_Exercise goal_
Look below for the lines from the one with "Y5F with target W3, Q12, P15, A18 and V19." to the one with "Does L51M improve or worsen binding?", and copy exactly those lines, both ends included.

_Task data_
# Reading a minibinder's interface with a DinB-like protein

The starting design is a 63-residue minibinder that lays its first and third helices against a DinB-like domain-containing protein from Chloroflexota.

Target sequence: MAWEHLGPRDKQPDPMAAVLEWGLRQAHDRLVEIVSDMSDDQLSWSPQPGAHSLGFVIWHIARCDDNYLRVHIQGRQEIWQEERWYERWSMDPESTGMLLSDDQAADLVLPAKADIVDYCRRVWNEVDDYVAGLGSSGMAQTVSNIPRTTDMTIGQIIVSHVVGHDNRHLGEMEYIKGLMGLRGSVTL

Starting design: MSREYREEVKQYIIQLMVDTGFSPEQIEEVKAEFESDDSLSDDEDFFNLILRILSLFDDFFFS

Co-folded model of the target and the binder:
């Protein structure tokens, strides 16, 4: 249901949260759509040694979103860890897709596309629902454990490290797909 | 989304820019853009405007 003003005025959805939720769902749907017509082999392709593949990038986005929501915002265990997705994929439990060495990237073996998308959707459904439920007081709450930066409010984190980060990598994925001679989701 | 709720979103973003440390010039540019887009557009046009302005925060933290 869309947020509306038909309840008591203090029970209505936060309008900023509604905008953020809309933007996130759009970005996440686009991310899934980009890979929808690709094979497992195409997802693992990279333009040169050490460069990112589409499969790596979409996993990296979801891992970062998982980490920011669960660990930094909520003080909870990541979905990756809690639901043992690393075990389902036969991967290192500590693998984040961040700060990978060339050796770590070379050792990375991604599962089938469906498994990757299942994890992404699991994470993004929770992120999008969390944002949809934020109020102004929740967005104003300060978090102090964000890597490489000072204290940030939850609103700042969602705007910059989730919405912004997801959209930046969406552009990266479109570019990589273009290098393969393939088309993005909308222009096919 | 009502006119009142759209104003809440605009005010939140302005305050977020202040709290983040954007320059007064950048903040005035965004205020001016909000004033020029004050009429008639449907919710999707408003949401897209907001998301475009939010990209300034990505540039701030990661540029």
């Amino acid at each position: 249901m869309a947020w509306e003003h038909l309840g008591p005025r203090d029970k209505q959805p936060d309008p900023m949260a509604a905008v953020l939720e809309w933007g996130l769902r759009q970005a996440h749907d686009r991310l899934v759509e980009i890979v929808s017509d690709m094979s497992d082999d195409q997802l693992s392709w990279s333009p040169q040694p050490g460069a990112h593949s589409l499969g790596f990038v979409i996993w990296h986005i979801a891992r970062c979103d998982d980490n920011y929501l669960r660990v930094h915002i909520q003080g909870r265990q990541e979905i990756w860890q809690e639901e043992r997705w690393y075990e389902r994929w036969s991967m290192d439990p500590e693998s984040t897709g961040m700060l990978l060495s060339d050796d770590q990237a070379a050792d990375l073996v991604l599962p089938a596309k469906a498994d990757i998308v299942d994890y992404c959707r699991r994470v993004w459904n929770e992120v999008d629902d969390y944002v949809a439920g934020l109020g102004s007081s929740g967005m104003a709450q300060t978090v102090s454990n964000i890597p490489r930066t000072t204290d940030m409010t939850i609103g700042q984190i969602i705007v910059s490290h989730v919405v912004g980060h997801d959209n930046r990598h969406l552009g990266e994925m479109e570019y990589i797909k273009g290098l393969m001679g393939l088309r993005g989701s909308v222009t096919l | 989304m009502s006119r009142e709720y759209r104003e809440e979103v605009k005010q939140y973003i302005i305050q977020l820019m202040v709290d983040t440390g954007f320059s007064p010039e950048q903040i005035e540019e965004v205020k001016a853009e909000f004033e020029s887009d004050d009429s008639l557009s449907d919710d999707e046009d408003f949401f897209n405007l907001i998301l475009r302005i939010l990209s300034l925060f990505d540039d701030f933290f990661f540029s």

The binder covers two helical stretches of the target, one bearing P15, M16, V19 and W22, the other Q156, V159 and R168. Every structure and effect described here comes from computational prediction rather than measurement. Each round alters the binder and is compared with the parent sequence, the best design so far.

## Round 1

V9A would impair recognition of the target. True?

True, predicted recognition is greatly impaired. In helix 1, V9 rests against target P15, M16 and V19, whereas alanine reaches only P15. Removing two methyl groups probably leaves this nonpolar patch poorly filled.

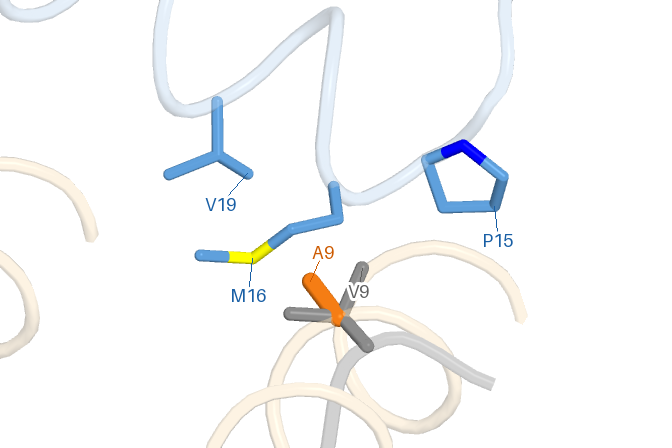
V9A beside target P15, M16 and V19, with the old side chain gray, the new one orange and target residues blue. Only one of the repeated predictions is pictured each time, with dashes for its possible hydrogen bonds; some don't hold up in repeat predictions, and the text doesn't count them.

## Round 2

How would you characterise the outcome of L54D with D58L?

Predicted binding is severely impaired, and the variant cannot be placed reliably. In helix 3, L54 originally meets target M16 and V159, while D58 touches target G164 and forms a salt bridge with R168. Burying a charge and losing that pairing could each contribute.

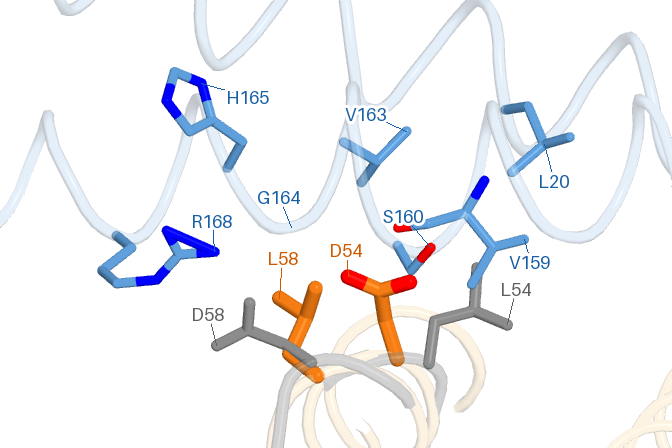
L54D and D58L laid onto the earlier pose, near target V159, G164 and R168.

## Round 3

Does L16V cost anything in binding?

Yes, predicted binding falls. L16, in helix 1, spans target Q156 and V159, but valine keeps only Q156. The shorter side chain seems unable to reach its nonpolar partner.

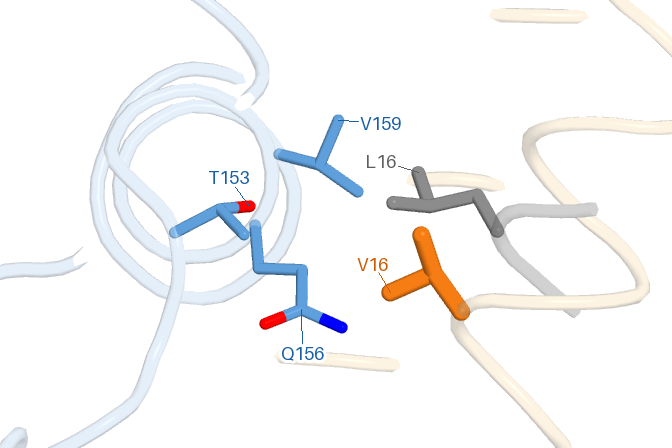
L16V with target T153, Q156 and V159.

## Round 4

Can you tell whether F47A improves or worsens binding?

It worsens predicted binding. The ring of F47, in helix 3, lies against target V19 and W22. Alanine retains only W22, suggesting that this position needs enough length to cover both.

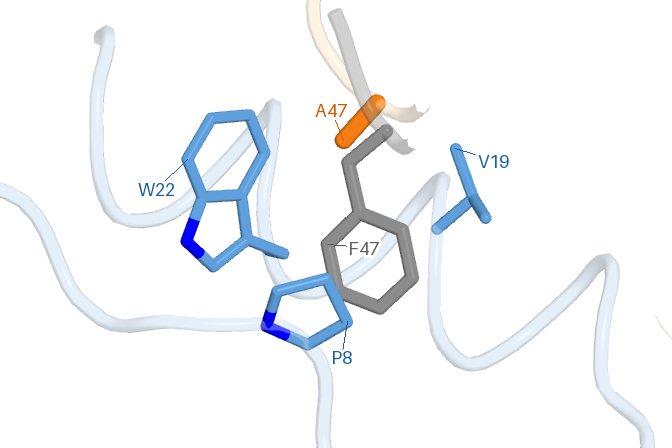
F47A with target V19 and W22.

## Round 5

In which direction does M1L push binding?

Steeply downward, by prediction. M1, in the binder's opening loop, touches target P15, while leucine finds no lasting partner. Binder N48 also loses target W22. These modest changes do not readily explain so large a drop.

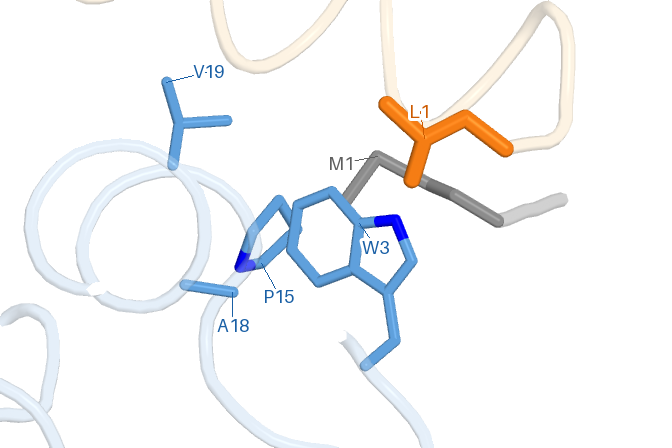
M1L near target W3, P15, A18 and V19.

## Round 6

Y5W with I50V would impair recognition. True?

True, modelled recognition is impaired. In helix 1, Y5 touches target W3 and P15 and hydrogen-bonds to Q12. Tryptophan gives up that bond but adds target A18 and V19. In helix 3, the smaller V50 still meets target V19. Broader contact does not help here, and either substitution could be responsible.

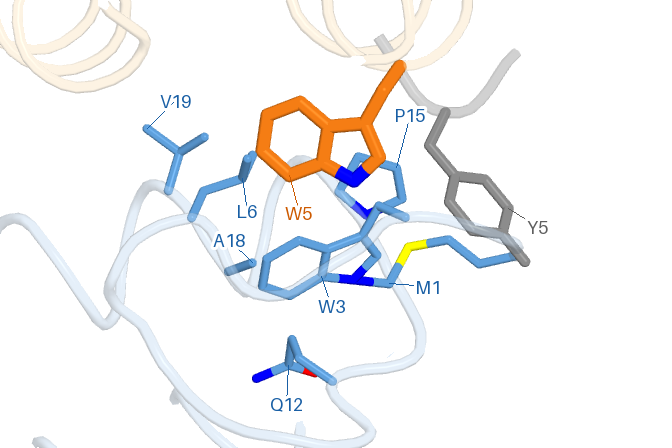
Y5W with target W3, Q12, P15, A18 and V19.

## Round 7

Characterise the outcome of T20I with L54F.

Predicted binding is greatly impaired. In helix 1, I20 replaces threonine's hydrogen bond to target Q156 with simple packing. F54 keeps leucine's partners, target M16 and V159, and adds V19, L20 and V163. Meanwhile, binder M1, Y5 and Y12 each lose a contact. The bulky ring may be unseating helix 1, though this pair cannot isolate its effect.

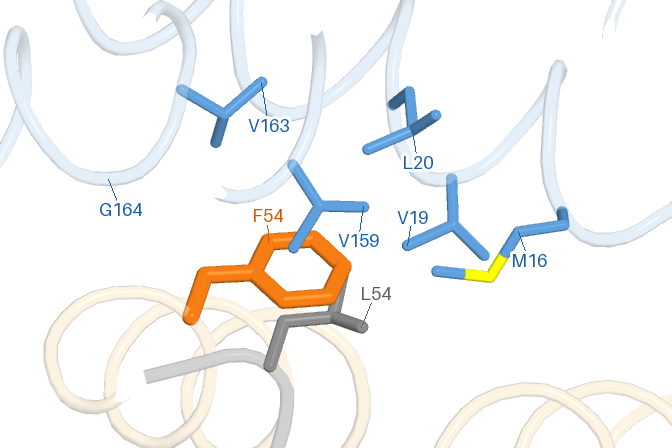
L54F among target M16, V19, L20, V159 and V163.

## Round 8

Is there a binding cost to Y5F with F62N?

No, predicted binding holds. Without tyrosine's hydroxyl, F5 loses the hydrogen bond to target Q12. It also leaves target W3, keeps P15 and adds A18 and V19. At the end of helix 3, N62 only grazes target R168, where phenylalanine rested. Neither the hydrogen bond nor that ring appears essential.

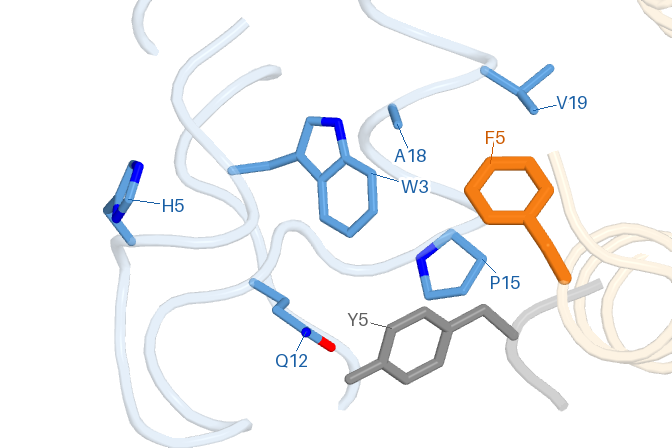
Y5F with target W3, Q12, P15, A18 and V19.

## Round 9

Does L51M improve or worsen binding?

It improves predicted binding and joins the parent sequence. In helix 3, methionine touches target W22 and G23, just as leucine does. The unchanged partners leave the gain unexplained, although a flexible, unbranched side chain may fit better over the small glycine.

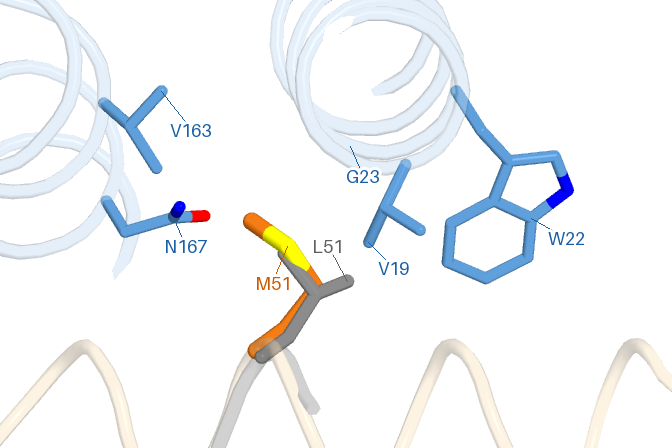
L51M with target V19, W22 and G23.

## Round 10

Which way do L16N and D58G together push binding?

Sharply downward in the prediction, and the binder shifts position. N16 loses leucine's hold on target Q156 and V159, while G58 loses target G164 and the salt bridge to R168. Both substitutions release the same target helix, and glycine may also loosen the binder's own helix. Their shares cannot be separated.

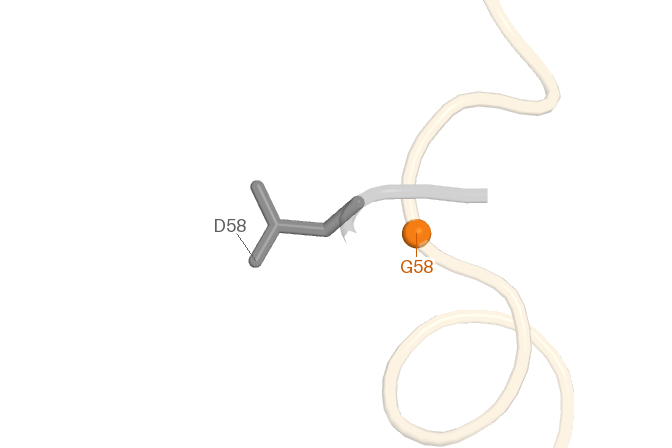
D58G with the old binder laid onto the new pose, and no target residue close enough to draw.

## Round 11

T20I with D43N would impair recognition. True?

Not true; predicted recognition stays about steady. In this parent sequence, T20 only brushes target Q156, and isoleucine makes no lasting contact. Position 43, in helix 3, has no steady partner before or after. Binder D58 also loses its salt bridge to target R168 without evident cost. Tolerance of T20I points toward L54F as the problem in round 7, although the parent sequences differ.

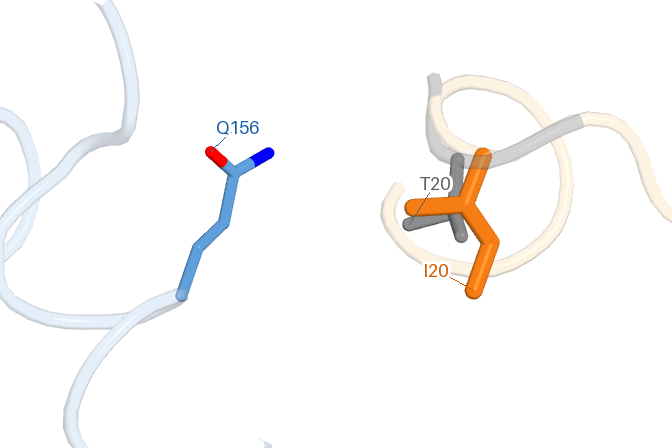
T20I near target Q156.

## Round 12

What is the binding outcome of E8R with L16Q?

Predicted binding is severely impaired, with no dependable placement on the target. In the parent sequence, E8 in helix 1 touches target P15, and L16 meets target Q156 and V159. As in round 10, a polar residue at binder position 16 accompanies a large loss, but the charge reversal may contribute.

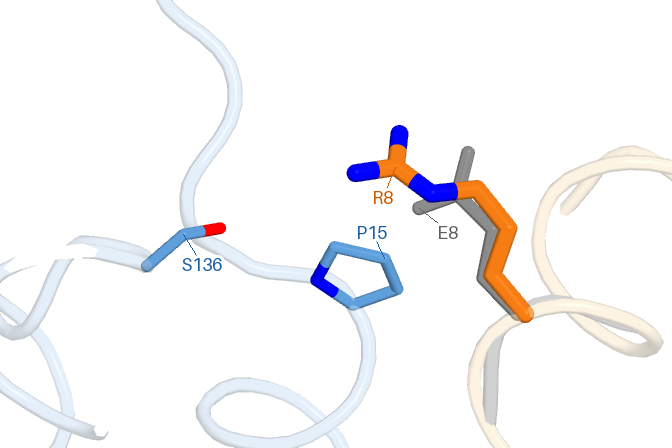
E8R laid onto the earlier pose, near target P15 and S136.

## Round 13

_Answer_
Y5F with target W3, Q12, P15, A18 and V19.

## Round 9

Does L51M improve or worsen binding?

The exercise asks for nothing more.